Below are records with pictures in them. Transcribe everything from the line containing "Status of F17→Y: predicted" down to the line containing "## Candidate 4", exactly, and leave the pictures behind.
○ ○ ○
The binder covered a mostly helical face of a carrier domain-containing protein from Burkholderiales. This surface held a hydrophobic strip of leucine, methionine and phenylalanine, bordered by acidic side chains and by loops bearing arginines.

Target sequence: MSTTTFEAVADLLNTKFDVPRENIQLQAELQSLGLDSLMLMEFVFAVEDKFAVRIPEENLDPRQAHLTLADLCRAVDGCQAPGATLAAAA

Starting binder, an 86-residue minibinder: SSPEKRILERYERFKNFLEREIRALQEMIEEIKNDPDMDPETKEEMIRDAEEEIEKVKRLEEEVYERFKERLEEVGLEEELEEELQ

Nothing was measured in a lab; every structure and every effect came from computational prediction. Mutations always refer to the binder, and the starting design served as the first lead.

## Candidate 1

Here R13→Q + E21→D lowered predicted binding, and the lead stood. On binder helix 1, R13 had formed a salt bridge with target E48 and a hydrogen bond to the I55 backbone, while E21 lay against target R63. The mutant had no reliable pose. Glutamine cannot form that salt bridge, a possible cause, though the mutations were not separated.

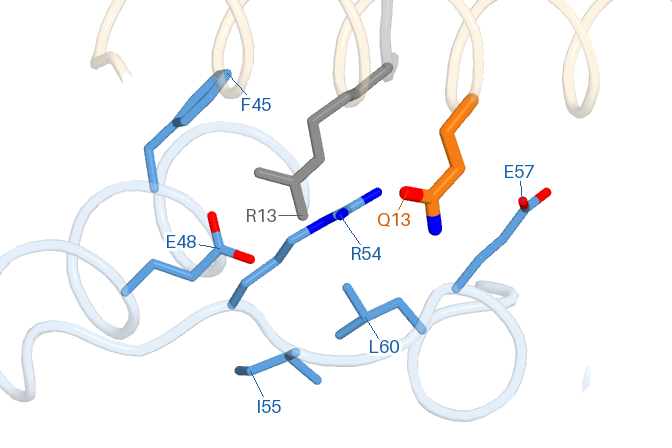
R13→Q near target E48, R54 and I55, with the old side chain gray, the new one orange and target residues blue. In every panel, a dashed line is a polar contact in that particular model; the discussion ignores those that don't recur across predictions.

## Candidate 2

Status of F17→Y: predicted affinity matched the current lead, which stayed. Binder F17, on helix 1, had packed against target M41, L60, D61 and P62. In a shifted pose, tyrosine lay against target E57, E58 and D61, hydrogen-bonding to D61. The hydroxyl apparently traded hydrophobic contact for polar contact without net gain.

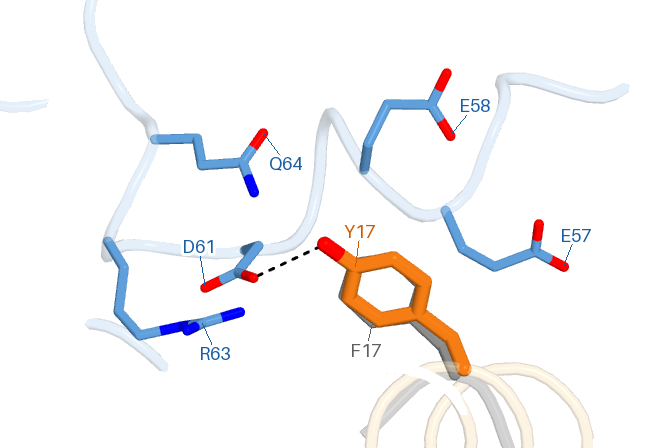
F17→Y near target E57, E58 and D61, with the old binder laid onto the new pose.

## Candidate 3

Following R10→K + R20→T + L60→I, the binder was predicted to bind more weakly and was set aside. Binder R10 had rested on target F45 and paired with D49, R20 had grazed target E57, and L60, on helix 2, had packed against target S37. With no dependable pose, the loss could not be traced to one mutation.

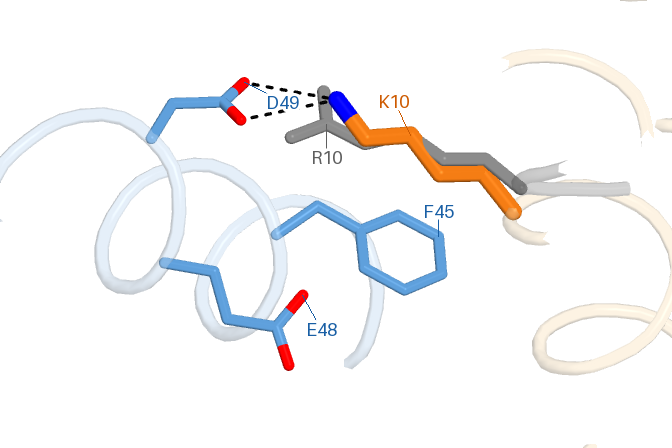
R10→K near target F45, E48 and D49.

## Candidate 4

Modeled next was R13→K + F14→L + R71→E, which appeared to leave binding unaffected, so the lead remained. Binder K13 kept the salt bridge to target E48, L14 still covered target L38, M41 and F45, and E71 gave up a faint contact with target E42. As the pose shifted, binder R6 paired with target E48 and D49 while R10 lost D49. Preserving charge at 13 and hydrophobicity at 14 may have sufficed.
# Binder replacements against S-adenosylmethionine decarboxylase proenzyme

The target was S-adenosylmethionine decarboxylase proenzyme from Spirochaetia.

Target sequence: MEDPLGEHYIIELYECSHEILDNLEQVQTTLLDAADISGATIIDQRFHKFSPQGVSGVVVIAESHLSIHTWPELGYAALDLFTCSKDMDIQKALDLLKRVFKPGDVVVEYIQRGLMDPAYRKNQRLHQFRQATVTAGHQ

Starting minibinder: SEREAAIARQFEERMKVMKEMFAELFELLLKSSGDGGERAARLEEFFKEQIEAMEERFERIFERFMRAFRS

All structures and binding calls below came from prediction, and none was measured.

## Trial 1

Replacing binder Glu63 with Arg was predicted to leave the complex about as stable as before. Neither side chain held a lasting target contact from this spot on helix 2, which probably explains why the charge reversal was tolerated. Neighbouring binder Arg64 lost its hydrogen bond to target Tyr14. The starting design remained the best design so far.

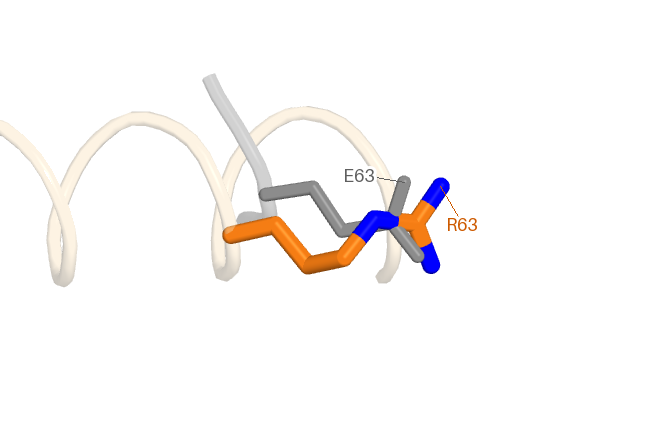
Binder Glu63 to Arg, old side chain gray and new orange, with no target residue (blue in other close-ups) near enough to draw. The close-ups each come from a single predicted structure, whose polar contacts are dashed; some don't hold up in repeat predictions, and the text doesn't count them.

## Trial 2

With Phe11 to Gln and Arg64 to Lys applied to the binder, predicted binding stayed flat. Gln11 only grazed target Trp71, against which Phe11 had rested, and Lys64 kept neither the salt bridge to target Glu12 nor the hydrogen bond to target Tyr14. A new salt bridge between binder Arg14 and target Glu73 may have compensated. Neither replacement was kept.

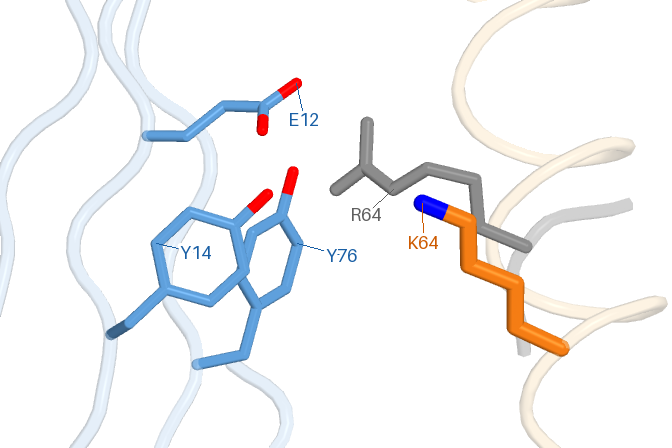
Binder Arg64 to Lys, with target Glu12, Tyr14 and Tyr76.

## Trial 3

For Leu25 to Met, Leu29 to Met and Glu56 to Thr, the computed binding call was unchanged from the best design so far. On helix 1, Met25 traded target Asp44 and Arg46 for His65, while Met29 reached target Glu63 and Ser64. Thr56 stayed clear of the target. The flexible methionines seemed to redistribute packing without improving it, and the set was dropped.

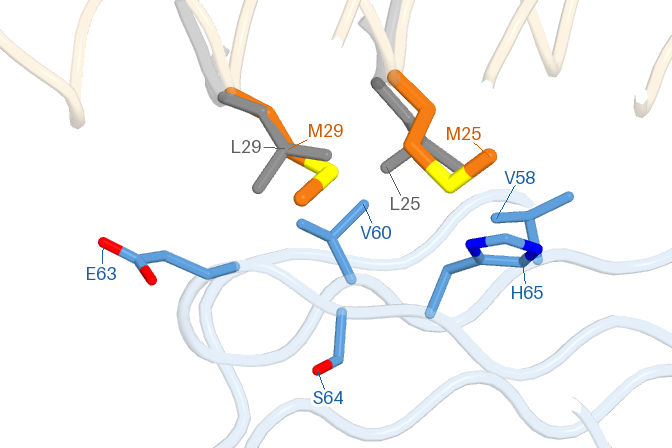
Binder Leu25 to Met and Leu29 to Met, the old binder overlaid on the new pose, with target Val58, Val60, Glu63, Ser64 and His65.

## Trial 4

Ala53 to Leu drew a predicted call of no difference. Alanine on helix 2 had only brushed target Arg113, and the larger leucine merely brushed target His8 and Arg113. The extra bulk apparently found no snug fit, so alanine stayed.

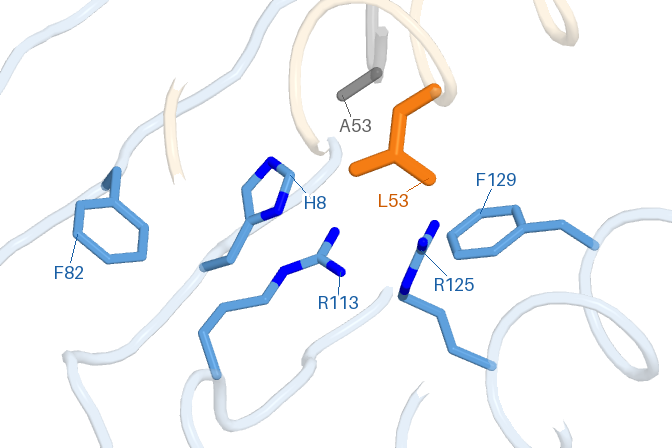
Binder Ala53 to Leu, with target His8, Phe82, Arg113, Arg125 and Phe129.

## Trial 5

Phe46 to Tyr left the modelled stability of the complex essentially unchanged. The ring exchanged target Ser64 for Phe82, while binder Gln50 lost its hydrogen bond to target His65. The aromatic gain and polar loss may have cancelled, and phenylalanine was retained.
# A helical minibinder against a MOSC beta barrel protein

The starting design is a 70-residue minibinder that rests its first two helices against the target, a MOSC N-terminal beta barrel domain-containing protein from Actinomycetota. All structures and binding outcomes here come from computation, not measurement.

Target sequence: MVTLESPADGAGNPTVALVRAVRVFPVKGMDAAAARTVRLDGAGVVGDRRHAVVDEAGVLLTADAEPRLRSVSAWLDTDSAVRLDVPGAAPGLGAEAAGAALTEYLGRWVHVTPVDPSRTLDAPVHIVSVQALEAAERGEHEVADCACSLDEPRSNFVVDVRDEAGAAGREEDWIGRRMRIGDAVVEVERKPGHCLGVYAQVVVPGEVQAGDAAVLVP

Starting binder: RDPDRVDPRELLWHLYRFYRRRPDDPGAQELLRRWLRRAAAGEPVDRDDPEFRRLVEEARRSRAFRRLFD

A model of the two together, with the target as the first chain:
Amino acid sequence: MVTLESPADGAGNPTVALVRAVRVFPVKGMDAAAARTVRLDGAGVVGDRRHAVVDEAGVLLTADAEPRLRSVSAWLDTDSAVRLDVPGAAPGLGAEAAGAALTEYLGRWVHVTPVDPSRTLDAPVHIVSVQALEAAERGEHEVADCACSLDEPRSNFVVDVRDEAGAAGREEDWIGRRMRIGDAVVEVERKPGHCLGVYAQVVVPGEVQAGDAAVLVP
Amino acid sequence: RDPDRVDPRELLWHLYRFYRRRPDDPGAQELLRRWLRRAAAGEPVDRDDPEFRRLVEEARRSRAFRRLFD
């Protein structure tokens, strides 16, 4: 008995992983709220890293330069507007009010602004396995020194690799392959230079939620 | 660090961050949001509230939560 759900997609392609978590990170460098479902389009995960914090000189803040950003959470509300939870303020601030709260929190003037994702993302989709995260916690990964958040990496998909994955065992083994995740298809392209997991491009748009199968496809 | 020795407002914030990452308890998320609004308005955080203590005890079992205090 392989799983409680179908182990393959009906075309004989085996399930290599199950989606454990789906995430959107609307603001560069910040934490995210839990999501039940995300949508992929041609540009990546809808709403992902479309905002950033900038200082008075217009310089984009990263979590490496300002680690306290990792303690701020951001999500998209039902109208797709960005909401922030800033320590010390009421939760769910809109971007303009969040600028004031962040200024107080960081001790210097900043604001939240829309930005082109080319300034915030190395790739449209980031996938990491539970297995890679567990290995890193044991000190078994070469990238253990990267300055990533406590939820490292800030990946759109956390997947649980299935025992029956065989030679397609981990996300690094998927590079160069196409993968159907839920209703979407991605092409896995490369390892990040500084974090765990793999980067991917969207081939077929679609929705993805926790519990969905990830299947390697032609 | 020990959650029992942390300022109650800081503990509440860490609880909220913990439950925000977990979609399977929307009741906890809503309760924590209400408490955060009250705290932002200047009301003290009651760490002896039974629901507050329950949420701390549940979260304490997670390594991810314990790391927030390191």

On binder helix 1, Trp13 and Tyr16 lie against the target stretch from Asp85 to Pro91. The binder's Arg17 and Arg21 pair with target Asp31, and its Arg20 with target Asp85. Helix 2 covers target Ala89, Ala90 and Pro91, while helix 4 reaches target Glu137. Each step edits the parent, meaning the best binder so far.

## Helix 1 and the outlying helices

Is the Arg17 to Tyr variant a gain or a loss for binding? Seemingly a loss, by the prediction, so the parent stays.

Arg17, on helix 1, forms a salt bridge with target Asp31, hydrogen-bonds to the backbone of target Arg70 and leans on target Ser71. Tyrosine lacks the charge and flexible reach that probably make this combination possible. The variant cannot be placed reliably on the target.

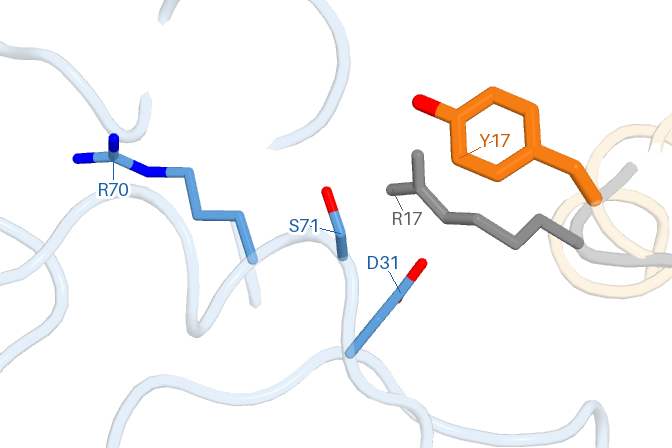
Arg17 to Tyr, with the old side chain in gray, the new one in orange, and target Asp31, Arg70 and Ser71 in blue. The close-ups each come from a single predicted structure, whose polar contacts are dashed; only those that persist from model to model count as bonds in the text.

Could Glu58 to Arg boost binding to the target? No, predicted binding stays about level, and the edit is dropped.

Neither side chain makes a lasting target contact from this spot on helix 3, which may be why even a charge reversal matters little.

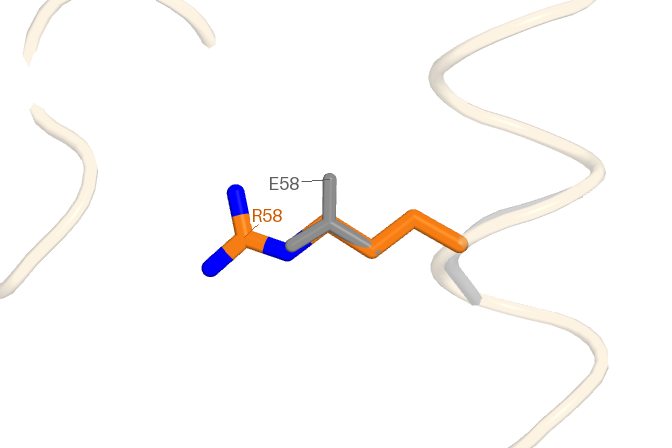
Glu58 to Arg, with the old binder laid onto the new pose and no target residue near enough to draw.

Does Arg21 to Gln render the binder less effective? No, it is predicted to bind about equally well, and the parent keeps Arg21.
○ ○ ○
▸ WRITTEN SOLUTION
Status of F17→Y: predicted affinity matched the current lead, which stayed. Binder F17, on helix 1, had packed against target M41, L60, D61 and P62. In a shifted pose, tyrosine lay against target E57, E58 and D61, hydrogen-bonding to D61. The hydroxyl apparently traded hydrophobic contact for polar contact without net gain.

F17→Y near target E57, E58 and D61, with the old binder laid onto the new pose.

## Candidate 3

Following R10→K + R20→T + L60→I, the binder was predicted to bind more weakly and was set aside. Binder R10 had rested on target F45 and paired with D49, R20 had grazed target E57, and L60, on helix 2, had packed against target S37. With no dependable pose, the loss could not be traced to one mutation.

R10→K near target F45, E48 and D49.

## Candidate 4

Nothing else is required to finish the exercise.